The phagosome doesn’t just sit there. It migrates toward the center of the cell, where it progressively fuses with other internal compartments called lysosomes. Each fusion event makes the interior of the phagosome more acidic and fills it with digestive enzymes. The final product, called a phagolysosome, is an intensely acidic, enzyme-rich environment with full capacity to break down and kill whatever was swallowed.

This maturation process happens in stages. The phagosome first interacts with early sorting compartments, then with later ones, each time becoming a harsher environment. By the time it merges fully with lysosomes, the engulfed cell or microbe is efficiently destroyed and its components recycled.

Which Cells Perform Phagocytosis

Technically, almost all cells in the body have some ability to perform phagocytosis. But only a handful do it well enough to matter. These “professional phagocytes” include macrophages, neutrophils, monocytes, dendritic cells, and osteoclasts.

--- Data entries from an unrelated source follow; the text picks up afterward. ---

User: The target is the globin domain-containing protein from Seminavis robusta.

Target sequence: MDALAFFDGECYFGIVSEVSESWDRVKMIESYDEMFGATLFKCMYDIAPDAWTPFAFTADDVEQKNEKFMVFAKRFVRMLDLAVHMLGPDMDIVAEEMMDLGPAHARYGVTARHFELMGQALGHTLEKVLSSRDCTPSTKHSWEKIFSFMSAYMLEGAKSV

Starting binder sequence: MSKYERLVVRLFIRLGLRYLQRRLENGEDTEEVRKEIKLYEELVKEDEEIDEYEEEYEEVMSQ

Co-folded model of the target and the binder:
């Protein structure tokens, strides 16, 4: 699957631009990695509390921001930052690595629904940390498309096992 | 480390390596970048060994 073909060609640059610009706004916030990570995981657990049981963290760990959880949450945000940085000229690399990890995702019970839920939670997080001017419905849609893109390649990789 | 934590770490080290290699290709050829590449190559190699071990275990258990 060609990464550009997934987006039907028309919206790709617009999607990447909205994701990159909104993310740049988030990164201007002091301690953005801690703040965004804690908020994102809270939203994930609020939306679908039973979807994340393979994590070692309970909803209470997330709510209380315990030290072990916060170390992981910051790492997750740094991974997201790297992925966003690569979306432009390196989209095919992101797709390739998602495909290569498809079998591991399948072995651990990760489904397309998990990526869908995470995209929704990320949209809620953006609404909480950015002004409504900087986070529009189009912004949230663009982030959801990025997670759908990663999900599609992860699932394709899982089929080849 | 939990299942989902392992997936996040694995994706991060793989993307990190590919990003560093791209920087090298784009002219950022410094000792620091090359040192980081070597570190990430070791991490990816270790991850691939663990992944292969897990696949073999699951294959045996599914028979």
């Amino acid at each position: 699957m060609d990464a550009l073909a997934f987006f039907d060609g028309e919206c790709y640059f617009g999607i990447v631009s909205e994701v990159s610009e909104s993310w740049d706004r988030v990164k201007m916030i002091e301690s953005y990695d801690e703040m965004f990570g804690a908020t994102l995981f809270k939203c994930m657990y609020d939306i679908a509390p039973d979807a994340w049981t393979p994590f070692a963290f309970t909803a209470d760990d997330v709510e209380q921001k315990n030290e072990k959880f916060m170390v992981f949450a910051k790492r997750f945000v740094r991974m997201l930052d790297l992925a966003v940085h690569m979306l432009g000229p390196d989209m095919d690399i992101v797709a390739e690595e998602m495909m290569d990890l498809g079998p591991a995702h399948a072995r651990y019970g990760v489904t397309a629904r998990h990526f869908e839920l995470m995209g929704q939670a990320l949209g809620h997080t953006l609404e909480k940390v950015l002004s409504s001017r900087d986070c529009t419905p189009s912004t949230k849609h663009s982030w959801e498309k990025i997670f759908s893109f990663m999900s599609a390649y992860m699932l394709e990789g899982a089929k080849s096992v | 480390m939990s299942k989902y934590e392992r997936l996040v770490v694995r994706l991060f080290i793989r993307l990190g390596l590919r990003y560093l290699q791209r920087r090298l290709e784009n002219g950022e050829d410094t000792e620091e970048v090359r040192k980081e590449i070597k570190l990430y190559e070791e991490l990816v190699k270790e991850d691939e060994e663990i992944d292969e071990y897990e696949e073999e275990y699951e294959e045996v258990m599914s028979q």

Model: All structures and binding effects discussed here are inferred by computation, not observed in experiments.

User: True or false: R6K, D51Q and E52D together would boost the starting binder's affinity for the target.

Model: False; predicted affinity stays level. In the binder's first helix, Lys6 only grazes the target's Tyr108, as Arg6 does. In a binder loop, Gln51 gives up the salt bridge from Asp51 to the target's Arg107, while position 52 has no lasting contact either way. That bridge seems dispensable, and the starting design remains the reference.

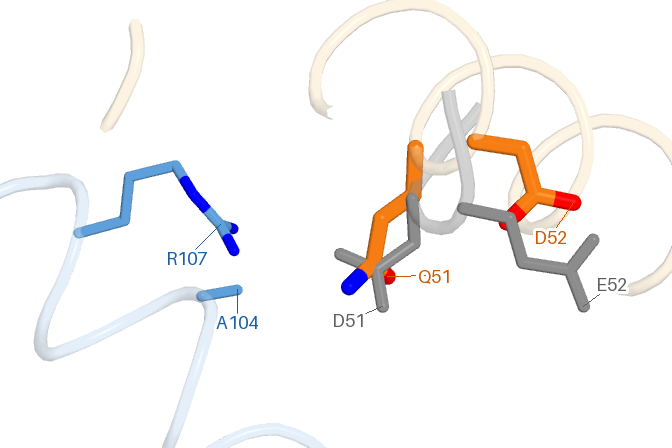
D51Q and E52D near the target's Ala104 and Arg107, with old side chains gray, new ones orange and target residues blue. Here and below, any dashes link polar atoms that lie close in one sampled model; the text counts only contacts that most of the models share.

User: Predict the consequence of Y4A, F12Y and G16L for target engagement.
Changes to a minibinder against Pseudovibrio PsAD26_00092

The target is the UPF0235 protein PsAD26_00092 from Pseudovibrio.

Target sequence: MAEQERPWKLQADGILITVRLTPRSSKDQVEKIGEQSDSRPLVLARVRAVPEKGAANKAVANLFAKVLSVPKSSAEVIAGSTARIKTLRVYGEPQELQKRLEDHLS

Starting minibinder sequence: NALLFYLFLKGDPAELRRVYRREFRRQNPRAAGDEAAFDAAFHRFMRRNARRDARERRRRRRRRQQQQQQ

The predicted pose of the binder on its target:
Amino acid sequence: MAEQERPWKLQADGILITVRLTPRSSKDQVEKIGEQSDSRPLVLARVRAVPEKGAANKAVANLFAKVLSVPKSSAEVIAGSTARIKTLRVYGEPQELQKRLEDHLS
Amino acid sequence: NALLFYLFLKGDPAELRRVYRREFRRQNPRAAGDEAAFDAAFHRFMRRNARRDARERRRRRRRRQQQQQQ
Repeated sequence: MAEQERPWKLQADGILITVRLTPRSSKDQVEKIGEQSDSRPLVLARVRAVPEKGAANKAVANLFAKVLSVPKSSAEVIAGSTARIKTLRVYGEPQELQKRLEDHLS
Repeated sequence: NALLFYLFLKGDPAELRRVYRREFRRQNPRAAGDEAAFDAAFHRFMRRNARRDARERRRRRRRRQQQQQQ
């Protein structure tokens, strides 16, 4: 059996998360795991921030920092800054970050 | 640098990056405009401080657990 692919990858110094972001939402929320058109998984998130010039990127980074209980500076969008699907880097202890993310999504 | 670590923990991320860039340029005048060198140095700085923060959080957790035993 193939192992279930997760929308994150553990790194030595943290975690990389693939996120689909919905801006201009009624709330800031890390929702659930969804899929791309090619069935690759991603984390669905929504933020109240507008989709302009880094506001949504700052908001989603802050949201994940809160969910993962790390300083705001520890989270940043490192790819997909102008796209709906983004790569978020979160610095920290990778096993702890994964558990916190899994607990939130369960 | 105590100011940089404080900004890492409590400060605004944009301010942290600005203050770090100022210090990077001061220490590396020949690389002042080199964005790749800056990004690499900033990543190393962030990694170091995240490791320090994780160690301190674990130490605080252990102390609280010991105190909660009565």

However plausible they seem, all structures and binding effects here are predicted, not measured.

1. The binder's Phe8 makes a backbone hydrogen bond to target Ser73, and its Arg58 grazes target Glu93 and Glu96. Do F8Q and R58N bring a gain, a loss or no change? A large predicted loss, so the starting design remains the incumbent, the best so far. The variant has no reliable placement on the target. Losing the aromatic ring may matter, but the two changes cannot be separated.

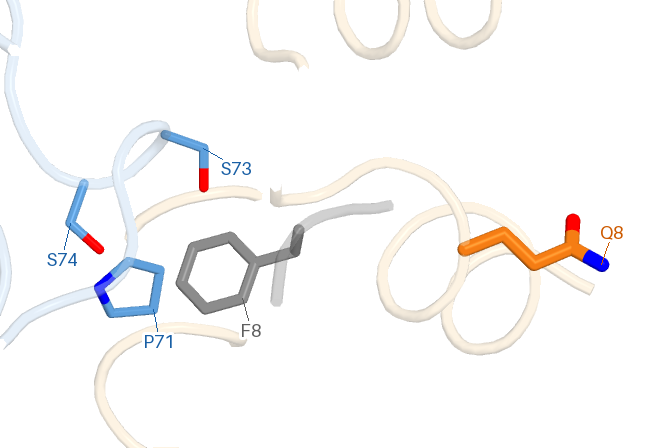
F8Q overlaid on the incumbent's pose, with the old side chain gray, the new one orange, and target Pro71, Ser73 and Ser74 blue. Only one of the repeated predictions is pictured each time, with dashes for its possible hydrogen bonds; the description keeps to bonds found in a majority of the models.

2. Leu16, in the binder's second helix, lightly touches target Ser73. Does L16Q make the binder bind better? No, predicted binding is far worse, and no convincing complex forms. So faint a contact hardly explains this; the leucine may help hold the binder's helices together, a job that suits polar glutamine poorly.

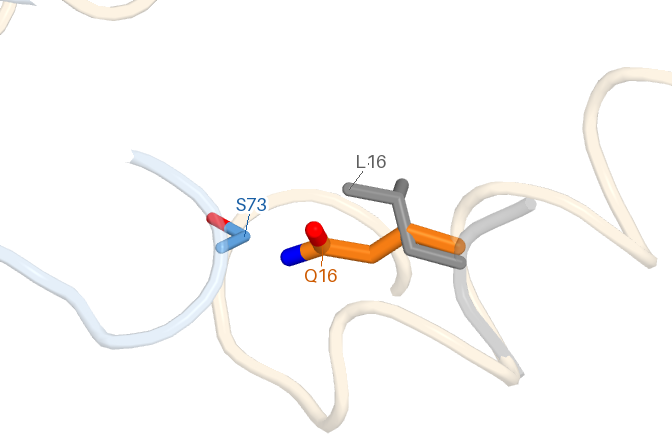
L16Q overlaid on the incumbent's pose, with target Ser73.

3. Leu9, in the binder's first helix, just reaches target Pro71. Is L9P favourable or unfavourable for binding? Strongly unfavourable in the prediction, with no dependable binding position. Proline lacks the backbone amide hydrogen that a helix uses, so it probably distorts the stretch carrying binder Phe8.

Macrophages and neutrophils are the heavy hitters of the immune system, constantly patrolling tissues and blood for bacteria, dead cells, and debris.

Macrophages can ingest surprisingly large targets. Laboratory experiments show they can engulf particles up to 15 micrometers in diameter, though targets that large require the surface to be coated with antibodies first, and the process takes about 30 minutes to complete. For comparison, most bacteria are 1 to 5 micrometers, well within the comfortable range.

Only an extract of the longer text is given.